Roll two dice, a red die and a blue die, over and over. Keep track of the sum of rolls for each die. What is the expected number of roles until these two cumulative totals are equal?

teliot

It is hard to explain why the answer is infinity. To make matters more confusing and paradoxical, the probability the totals ever being equal is 1.

The following table shows the probability the totals will be the same for the first time after 1 to 16 rolls.

### Probability Equal Totals for First Time

Rolls Probability
1 0.166667
2 0.112654
3 0.092850
4 0.080944
5 0.072693
6 0.066539
7 0.061722
8 0.057819
9 0.054573
10 0.051819
11 0.049443
12 0.047367
13 0.045532
14 0.043895
15 0.042423
16 0.041089

Excel shows a very close fit to this curve is y = 0.1784*x-1.011, where x = number of rolls and y = probability.

The sum of this infinite series is infinity.

This question is asked and discussed in my forum at Wizard of Vegas.

What is the breakeven jackpot for the Pennsylvania Cash 5 game? You may ignore taxes and jackpot sharing.

100xOdds

First, let's go over the rules. The bet cost is \$2. The game is based on drawing five balls out of 43. Here is the pay table:

• Match 5 = Jackpot
• Math 4 = \$200
• Match 3 = \$10
• Match 2 = \$2

In addition, the player gets what I presume is like a scratch-off card. This has a 1/80 chance of paying \$6 and 1/5 chance of paying \$2.

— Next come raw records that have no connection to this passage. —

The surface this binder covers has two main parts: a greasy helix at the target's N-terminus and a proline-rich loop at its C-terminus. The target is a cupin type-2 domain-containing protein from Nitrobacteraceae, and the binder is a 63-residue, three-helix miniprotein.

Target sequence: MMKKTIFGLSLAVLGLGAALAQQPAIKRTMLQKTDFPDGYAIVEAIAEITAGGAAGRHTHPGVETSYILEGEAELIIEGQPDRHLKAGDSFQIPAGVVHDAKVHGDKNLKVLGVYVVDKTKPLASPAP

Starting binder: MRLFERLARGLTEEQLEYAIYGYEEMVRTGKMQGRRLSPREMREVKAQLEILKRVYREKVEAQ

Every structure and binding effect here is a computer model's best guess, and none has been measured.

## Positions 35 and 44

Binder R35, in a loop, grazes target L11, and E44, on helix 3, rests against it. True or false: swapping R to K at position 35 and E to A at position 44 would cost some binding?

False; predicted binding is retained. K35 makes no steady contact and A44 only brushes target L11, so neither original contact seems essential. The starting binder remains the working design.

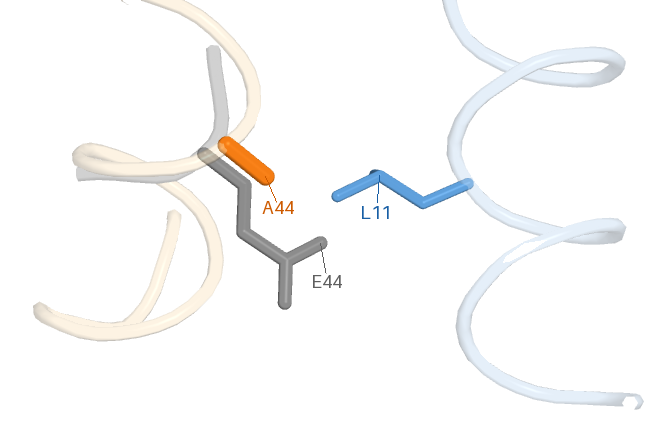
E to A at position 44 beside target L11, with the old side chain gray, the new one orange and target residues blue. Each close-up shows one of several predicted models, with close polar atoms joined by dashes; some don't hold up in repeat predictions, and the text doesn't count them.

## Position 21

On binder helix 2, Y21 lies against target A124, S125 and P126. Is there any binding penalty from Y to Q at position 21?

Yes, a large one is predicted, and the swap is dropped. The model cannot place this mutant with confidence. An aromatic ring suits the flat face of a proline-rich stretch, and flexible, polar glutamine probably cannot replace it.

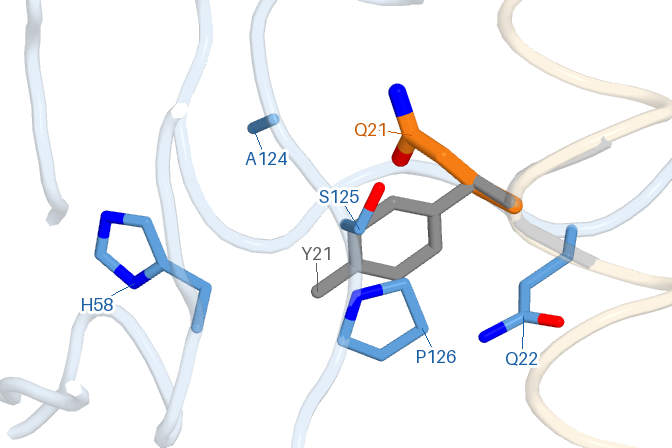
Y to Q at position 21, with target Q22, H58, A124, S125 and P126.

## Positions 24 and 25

The following table shows my analysis of the base game. It shows the value of catching 2 to 4 numbers is \$0.287784.

### Cash 5 Return Table

Catch Pays Combinations Probability Return
5 jackpot 1 0.000001 ?
4 200 190 0.000197 0.039477
3 10 7030 0.007303 0.073032
2 2 84360 0.087638 0.175276
1 0 369075 0.383416 0.000000
0 0 501942 0.521445 0.000000
Total 0 962598 1.000000 0.287784

The following table shows my analysis of the Quick Cash instant win feature. The lower right cell shows a value of \$0.475

### Instant Cash Return Table

Catch Pays Probability Return
6 1 0.012500 0.075000
2 16 0.200000 0.400000
0 63 0.787500 0.000000
Total 80 1.000000 0.475000

Thus, the value of the non-progressive prizes is \$0.287784 + \$0.475000 = \$0.762784.

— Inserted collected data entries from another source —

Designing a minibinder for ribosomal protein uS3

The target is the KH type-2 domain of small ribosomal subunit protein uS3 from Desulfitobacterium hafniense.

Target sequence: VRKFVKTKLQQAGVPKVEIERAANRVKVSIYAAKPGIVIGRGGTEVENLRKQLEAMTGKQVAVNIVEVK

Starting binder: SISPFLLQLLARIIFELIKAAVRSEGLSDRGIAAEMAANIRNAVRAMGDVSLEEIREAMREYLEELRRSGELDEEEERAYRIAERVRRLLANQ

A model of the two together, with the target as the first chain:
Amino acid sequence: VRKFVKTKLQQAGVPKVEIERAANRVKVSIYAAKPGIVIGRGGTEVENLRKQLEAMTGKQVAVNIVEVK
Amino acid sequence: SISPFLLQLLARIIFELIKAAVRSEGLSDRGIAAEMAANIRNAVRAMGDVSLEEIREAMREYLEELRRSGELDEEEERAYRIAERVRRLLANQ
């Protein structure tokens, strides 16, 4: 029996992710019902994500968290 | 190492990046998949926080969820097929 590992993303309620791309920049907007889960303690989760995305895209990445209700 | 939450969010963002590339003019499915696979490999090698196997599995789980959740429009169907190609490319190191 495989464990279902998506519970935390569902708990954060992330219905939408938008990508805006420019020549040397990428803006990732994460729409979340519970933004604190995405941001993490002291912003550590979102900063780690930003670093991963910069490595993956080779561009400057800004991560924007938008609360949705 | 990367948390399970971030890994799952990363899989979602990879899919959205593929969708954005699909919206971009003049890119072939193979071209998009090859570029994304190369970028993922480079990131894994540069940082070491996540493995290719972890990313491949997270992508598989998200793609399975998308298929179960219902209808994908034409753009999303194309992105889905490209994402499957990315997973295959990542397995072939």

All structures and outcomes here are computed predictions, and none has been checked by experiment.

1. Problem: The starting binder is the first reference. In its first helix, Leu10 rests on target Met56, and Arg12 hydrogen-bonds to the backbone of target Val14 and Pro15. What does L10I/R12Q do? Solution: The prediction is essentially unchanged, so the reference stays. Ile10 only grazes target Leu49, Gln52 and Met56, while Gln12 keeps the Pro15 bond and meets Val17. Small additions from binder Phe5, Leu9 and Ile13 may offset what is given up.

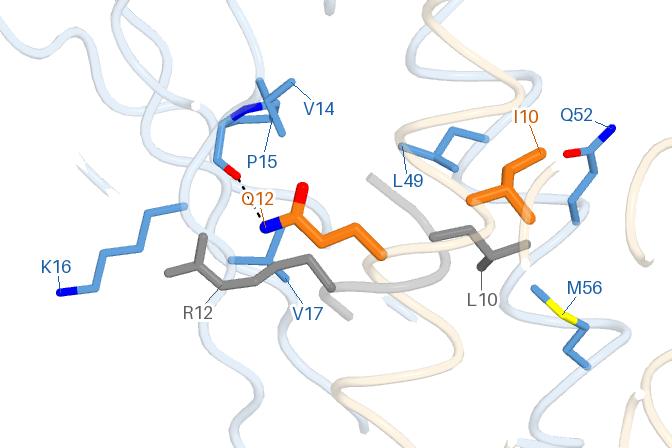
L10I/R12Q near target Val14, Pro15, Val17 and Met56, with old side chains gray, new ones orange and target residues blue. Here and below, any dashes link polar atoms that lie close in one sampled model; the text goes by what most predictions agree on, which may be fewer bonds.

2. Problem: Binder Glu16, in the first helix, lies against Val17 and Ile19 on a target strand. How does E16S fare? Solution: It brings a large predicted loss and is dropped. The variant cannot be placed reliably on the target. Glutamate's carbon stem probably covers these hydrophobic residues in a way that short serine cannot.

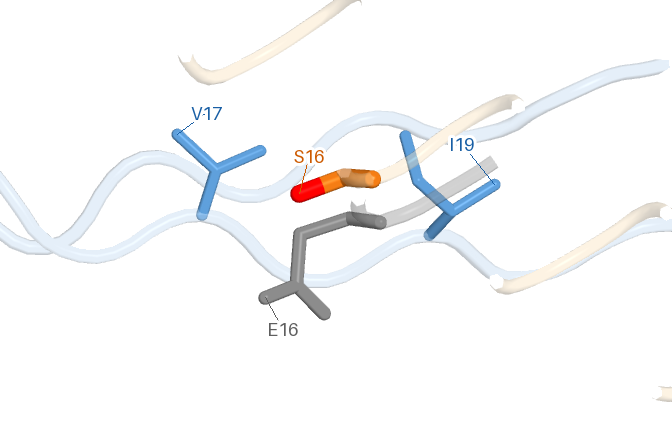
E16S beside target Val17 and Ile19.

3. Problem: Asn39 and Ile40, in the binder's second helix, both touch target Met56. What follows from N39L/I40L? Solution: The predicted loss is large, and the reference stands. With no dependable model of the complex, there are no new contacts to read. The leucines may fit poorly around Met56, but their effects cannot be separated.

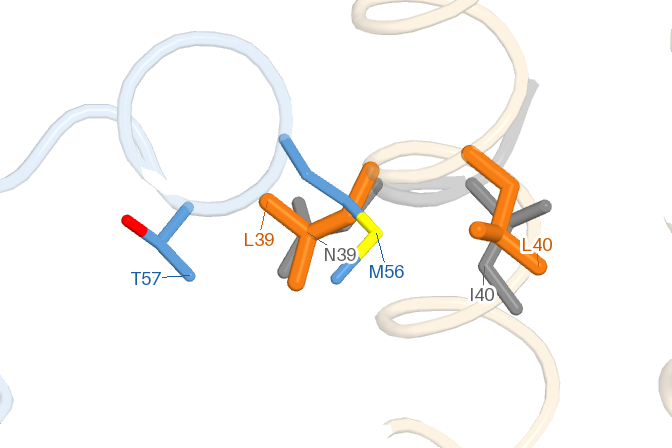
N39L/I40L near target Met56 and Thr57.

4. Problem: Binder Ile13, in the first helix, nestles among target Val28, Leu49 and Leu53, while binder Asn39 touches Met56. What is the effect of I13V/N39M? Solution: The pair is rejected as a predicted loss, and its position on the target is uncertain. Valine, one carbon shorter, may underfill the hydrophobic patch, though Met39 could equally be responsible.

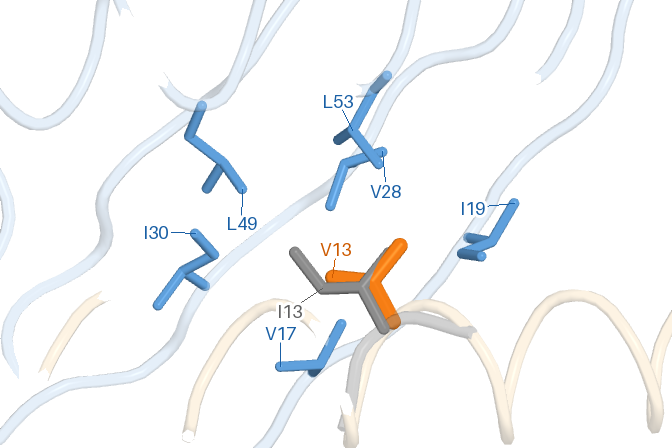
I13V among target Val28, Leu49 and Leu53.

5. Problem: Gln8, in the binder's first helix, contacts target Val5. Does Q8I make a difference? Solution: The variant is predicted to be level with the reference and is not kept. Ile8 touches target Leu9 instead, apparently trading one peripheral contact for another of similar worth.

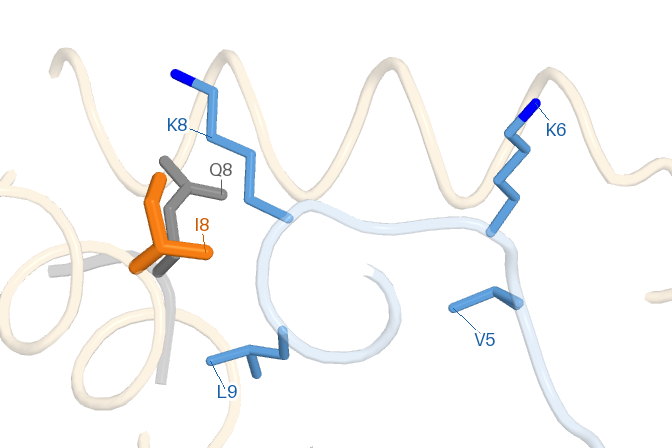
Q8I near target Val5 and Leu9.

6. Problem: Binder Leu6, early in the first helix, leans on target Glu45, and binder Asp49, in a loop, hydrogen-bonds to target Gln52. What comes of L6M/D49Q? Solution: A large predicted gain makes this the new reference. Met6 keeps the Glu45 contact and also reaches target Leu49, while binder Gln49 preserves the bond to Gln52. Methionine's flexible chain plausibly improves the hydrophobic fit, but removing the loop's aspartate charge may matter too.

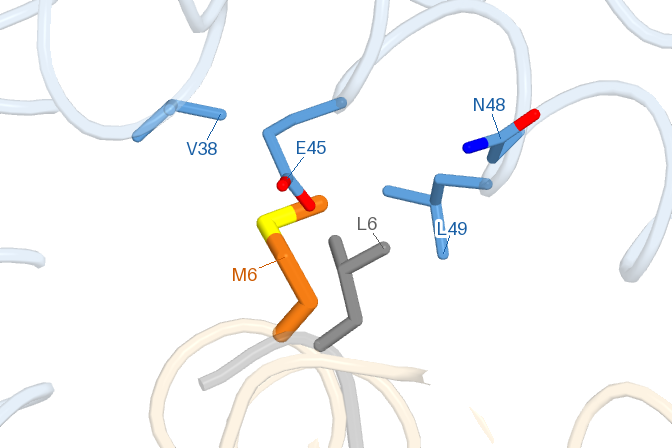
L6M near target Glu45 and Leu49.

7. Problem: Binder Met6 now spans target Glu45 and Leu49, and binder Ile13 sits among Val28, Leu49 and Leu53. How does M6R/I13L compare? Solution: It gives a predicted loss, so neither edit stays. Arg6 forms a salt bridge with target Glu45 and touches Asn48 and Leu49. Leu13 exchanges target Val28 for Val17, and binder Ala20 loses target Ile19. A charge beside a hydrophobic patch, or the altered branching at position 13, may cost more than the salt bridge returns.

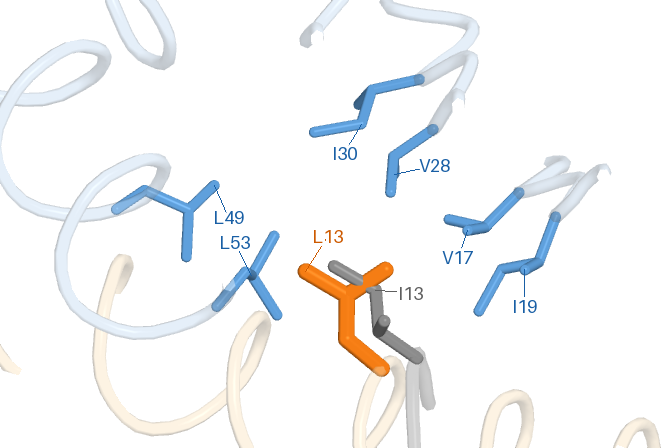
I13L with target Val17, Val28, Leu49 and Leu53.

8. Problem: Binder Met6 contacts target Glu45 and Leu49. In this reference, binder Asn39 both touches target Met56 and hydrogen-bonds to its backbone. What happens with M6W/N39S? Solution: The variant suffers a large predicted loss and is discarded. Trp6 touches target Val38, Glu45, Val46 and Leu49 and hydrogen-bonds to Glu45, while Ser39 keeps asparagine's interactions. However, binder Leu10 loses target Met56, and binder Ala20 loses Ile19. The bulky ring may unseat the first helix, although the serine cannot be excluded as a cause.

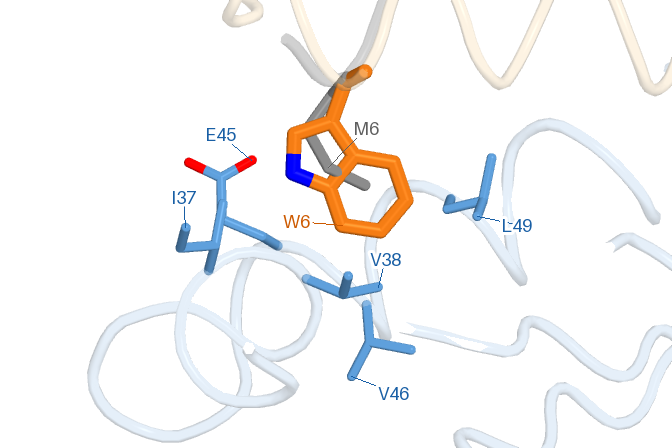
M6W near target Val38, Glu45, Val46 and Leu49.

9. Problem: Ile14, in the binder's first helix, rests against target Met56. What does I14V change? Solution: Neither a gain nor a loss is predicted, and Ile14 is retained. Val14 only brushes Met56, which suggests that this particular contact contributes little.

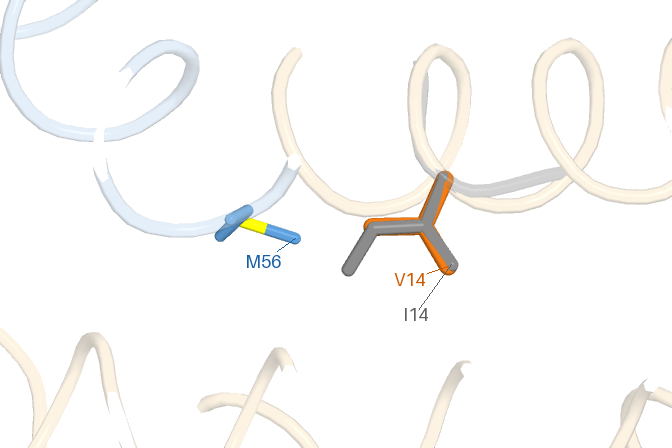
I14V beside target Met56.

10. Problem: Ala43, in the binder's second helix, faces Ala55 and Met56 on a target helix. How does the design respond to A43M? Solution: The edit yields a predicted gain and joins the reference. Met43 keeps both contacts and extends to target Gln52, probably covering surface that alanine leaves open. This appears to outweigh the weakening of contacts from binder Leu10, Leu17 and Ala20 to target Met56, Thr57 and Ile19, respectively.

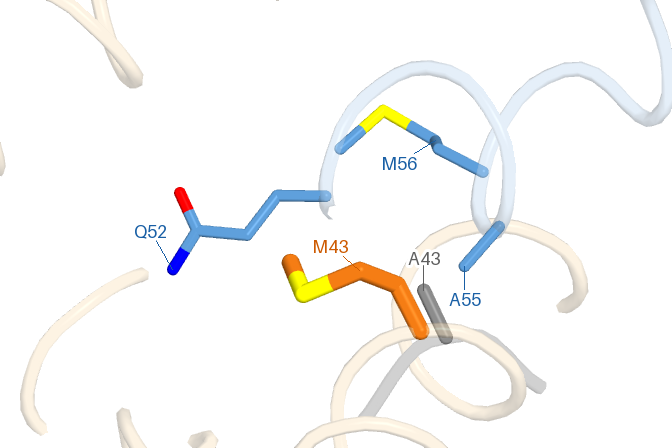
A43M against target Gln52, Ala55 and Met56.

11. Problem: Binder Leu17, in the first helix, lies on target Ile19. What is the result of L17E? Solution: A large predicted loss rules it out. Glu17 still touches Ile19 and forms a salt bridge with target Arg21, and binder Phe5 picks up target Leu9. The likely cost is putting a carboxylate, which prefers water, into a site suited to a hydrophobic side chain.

Let j equal the value of the breakeven jackpot. Then:

2 = 0.762784 + j × (1/962598)
1.237216 = j × (1/962598)
j = 1.237216 × 962598
j = \$1,190,941.95.

The overall rate of return is 0.381392 plus 0.051943 for every \$100,000 in the jackpot.

As stated in the question, all this ignores taxes and jackpot sharing.

This question is asked and discussed in my forum at Wizard of Vegas.